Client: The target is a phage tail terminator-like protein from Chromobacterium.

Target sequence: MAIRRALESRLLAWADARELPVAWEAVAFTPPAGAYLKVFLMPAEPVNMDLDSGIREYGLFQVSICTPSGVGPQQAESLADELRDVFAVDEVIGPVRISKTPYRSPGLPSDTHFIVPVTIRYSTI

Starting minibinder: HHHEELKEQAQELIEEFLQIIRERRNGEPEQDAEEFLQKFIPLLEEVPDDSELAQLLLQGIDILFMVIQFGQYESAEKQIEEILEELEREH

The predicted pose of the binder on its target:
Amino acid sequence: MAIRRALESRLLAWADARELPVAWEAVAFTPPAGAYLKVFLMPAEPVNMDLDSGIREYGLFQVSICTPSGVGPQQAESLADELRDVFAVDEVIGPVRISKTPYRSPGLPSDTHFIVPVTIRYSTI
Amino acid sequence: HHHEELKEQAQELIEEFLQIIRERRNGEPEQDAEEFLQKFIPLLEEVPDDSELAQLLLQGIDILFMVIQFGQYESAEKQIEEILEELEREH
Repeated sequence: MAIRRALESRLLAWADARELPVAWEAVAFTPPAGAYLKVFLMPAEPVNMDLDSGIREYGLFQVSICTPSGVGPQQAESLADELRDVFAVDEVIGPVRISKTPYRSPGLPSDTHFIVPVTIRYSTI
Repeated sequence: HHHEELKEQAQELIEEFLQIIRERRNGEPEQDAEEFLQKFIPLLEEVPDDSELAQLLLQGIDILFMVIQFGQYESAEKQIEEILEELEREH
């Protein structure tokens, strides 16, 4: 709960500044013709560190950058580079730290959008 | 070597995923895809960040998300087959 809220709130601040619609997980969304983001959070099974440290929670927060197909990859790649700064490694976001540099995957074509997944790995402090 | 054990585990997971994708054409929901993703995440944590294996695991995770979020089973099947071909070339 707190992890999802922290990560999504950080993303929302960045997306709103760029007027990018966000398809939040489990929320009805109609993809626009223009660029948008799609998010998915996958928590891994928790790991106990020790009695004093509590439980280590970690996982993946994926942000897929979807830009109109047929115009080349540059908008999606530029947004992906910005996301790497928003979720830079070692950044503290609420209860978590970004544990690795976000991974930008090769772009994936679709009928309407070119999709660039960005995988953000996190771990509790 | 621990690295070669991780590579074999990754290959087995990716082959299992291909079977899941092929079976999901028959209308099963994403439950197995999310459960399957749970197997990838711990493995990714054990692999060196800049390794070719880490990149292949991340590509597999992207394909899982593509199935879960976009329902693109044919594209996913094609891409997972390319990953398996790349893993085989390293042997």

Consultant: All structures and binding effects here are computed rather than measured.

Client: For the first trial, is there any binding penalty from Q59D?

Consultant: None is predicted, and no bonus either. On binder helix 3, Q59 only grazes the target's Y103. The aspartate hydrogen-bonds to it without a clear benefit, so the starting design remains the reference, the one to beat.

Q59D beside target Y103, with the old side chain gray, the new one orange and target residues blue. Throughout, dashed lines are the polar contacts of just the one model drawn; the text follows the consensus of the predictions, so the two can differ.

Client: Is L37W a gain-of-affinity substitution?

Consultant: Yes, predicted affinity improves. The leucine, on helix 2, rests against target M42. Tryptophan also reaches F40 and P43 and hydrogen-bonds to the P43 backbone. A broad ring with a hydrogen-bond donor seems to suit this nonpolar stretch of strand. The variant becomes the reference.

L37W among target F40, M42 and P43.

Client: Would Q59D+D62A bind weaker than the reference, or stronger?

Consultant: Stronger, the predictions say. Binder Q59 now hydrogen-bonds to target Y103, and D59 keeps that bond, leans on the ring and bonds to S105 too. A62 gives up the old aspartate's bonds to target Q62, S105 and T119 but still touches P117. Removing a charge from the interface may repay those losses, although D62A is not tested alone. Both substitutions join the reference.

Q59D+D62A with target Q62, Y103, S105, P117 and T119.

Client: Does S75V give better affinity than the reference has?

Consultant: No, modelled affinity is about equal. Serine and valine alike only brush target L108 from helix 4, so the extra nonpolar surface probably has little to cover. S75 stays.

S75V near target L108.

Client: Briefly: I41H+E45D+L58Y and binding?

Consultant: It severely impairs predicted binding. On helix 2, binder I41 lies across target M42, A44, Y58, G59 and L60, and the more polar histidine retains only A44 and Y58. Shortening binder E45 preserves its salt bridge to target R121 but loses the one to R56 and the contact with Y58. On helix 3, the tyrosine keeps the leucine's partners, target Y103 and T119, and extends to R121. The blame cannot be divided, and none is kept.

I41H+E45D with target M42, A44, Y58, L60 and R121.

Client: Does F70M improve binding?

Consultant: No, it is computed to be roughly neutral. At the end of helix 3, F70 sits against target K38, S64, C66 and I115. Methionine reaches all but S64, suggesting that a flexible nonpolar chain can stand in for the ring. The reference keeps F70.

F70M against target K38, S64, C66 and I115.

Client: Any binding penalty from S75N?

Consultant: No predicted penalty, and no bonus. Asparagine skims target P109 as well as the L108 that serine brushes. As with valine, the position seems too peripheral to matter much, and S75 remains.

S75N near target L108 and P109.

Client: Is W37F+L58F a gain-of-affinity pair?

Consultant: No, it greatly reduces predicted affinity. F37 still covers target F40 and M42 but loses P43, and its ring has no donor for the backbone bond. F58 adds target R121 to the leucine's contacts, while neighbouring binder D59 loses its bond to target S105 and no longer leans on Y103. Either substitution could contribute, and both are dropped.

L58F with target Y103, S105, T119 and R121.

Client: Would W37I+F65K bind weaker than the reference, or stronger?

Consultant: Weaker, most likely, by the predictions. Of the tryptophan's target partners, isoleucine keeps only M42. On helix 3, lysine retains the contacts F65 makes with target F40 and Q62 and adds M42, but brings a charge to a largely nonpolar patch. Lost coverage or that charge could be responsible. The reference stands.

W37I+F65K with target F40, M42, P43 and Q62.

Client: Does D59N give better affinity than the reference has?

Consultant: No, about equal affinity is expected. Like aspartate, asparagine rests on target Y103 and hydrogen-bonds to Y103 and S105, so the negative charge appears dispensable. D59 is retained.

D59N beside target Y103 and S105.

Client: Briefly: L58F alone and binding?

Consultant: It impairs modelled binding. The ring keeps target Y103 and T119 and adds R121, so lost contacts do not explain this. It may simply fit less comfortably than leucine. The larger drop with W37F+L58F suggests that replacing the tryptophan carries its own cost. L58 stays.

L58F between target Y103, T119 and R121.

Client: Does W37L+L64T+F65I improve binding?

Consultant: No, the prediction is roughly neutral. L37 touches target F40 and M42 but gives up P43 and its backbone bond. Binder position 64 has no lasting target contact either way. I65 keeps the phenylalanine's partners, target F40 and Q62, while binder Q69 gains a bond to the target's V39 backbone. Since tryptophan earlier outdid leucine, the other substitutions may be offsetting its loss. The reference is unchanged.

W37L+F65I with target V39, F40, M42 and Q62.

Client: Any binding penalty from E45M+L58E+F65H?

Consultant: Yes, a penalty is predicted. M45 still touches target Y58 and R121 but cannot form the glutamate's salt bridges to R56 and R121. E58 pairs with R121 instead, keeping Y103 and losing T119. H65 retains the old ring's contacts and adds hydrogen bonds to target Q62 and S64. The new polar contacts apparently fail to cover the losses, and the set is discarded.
________________________
■ Task details
Each line in the listing above from the one containing "Consultant: None is" through the one containing "Client: Is L37W" should be repeated exactly, and no other line.

■ Written response
Consultant: None is predicted, and no bonus either. On binder helix 3, Q59 only grazes the target's Y103. The aspartate hydrogen-bonds to it without a clear benefit, so the starting design remains the reference, the one to beat.

Q59D beside target Y103, with the old side chain gray, the new one orange and target residues blue. Throughout, dashed lines are the polar contacts of just the one model drawn; the text follows the consensus of the predictions, so the two can differ.

Client: Is L37W a gain-of-affinity substitution?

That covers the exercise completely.